* _Data records_
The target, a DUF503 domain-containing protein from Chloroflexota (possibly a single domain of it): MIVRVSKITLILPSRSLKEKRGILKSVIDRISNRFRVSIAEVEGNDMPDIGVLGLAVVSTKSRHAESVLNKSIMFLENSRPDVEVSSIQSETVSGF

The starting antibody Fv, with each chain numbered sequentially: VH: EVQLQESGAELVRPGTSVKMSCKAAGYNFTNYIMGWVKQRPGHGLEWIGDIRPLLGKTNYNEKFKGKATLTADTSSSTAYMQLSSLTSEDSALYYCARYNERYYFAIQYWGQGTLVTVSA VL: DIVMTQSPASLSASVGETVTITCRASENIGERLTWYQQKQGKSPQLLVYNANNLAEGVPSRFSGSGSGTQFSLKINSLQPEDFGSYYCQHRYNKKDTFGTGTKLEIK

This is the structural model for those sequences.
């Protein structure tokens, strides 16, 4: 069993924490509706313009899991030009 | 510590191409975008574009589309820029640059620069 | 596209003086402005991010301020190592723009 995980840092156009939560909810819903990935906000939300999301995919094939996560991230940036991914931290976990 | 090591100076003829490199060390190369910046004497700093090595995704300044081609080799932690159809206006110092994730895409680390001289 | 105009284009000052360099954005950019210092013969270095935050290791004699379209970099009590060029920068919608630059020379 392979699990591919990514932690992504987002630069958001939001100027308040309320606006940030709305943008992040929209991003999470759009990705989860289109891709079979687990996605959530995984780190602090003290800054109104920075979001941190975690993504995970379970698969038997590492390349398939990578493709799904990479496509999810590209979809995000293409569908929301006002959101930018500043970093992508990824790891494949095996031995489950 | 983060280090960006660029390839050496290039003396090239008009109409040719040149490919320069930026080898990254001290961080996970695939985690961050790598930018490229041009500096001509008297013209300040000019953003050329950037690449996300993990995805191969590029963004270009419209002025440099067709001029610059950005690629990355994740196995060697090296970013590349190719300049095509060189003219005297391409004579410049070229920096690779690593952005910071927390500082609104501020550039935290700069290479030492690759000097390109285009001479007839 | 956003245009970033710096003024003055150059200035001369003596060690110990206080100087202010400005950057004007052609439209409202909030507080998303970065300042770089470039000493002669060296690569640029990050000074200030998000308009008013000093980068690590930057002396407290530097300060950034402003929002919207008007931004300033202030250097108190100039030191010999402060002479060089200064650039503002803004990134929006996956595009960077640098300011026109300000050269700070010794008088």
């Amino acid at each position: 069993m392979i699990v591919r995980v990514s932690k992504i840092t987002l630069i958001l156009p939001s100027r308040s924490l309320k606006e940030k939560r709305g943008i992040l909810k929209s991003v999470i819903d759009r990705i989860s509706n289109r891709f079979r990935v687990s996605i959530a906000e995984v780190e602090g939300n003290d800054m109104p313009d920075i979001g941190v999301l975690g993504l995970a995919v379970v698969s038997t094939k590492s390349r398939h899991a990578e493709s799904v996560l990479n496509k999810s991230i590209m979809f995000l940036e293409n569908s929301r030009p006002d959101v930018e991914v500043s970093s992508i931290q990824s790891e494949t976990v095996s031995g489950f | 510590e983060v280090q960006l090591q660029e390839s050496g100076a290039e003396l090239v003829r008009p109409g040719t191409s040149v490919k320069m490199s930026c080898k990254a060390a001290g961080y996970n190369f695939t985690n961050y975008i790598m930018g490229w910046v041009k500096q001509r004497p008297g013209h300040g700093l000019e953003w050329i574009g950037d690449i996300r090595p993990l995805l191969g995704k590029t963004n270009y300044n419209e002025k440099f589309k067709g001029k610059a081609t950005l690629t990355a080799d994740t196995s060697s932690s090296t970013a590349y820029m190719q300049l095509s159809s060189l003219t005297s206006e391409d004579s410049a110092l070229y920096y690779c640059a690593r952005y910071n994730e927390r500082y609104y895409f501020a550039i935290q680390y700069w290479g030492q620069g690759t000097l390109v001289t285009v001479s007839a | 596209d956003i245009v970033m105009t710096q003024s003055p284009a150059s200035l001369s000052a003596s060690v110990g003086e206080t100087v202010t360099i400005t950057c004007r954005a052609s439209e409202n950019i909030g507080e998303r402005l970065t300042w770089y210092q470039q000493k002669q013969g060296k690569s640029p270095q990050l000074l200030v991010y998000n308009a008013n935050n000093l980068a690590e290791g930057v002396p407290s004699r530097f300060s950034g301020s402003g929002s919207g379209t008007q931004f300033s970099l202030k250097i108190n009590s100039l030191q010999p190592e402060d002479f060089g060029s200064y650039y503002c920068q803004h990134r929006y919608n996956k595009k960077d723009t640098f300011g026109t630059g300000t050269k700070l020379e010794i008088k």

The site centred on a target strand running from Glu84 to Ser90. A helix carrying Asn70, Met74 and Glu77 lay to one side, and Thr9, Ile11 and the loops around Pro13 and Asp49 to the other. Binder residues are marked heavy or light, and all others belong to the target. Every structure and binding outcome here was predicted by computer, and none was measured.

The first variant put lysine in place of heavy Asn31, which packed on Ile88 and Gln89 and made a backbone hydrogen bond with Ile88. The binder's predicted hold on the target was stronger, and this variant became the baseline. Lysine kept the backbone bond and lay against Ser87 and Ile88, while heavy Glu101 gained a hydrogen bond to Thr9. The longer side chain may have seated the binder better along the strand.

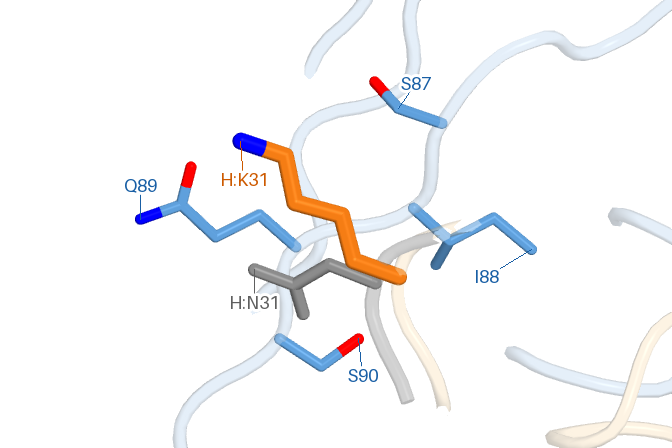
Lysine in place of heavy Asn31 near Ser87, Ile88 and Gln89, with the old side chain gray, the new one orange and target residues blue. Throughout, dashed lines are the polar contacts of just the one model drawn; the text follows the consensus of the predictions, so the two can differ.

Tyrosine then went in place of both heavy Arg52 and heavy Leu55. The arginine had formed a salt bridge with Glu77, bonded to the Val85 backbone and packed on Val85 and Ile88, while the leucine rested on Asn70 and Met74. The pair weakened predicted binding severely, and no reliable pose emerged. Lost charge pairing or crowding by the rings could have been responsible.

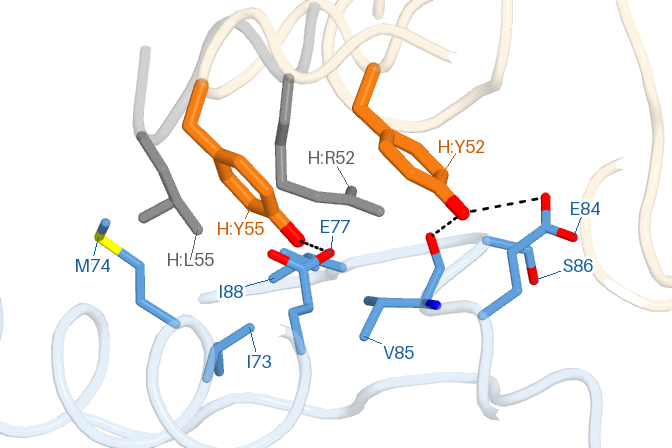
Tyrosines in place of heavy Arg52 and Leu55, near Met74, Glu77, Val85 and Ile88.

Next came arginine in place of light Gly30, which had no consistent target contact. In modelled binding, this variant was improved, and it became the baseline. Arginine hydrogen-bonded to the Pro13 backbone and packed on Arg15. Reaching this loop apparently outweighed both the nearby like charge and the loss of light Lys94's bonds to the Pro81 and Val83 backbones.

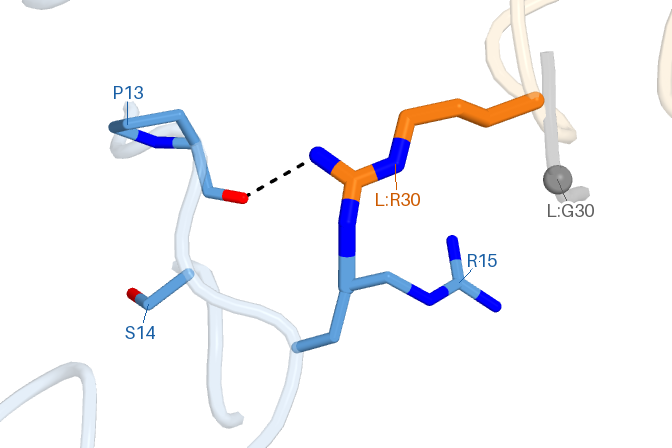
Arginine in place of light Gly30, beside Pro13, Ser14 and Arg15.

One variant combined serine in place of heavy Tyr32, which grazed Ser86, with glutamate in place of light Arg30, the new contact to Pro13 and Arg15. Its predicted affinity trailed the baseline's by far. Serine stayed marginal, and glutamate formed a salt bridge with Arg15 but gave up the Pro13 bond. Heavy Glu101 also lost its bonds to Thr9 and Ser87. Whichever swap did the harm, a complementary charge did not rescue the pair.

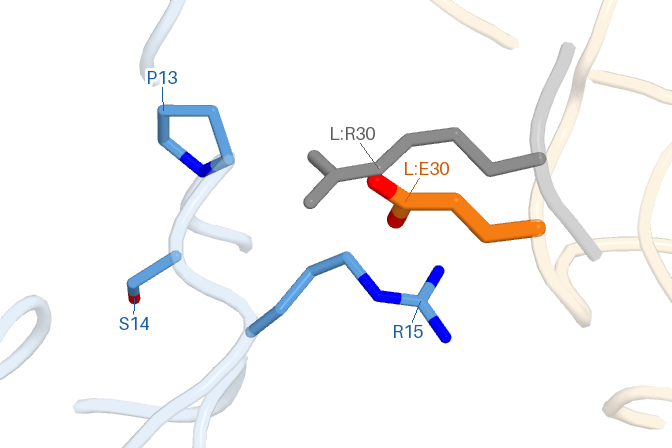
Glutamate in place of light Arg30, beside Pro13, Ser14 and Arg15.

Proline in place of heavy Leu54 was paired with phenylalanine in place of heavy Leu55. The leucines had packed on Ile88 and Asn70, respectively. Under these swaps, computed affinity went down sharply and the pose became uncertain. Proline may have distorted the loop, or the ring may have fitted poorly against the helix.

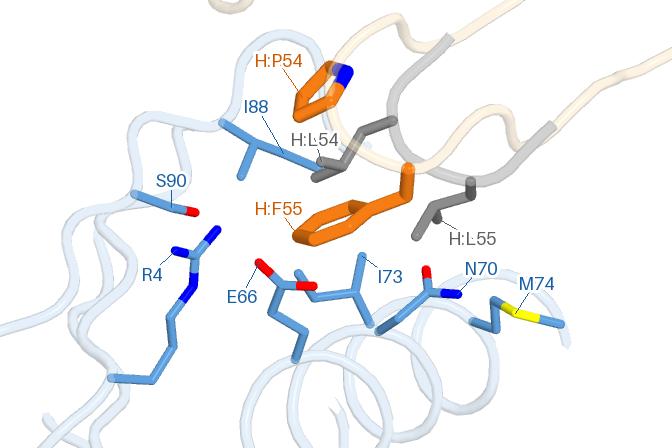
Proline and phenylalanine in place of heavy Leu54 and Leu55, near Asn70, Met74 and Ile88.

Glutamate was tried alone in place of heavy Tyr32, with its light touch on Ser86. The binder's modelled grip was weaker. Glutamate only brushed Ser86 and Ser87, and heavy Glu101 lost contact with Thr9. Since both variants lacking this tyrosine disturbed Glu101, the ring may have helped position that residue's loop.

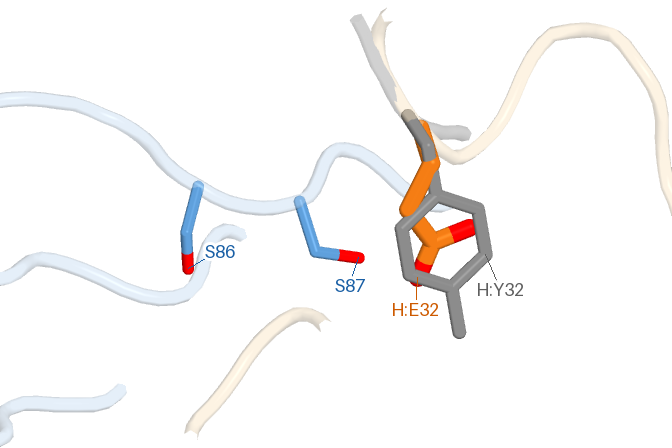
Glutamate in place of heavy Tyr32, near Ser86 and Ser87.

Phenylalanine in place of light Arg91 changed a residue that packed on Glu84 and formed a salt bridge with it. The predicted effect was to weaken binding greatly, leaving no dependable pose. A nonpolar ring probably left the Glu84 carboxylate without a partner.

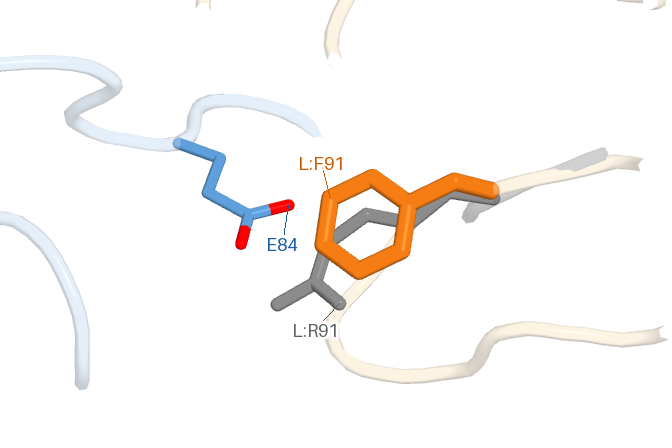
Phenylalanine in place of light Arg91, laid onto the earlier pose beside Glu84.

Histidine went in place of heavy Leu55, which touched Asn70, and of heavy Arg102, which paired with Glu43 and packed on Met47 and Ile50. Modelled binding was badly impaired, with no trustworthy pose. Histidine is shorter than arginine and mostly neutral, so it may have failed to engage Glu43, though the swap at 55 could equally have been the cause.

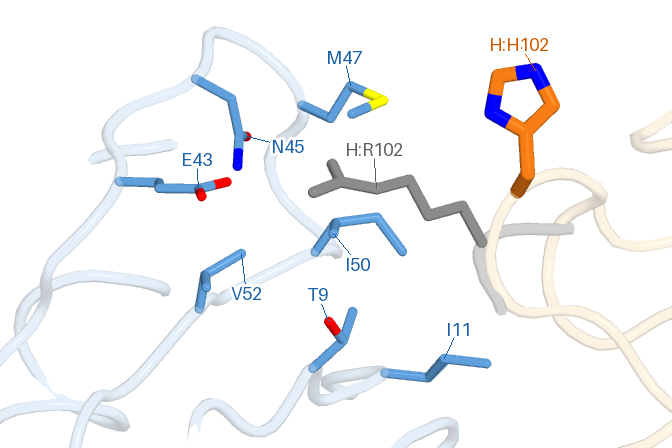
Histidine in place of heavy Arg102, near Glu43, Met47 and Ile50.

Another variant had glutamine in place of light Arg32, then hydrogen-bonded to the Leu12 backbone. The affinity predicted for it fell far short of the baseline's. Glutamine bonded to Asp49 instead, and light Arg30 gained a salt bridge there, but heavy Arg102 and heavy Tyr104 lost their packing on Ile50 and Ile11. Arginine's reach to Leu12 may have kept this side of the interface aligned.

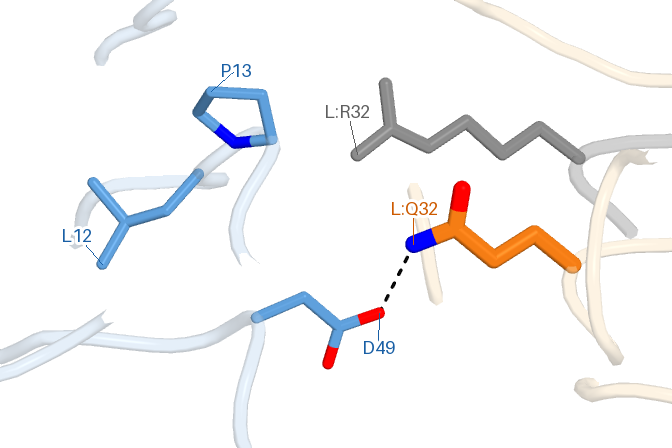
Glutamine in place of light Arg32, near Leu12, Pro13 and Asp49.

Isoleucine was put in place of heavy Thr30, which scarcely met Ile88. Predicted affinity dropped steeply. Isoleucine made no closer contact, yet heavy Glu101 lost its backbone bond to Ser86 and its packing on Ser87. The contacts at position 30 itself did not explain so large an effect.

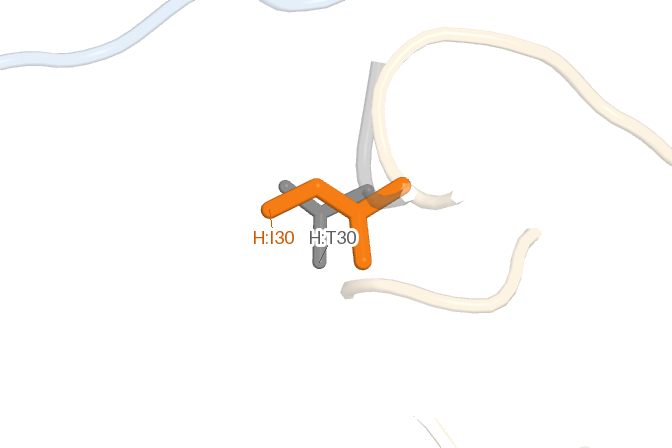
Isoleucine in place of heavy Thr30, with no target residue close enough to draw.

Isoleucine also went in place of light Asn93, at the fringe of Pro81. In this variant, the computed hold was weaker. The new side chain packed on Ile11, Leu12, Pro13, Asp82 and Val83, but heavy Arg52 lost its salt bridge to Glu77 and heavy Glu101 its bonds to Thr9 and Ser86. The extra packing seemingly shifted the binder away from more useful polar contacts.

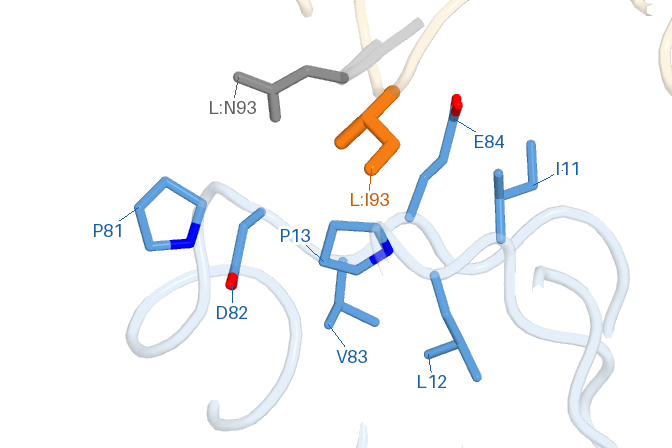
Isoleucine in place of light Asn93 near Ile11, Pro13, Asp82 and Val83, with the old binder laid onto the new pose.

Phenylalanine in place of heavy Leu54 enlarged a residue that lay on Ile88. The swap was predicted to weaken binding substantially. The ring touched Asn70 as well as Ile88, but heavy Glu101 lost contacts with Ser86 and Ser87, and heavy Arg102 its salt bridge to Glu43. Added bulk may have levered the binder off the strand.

* _INSTRUCTIONS FOR THE TASK_
Find every line above where the word "weaker" occurs, and copy that line.

* _ANSWER_
Glutamate was tried alone in place of heavy Tyr32, with its light touch on Ser86. The binder's modelled grip was weaker. Glutamate only brushed Ser86 and Ser87, and heavy Glu101 lost contact with Thr9. Since both variants lacking this tyrosine disturbed Glu101, the ring may have helped position that residue's loop.
Isoleucine also went in place of light Asn93, at the fringe of Pro81. In this variant, the computed hold was weaker. The new side chain packed on Ile11, Leu12, Pro13, Asp82 and Val83, but heavy Arg52 lost its salt bridge to Glu77 and heavy Glu101 its bonds to Thr9 and Ser86. The extra packing seemingly shifted the binder away from more useful polar contacts.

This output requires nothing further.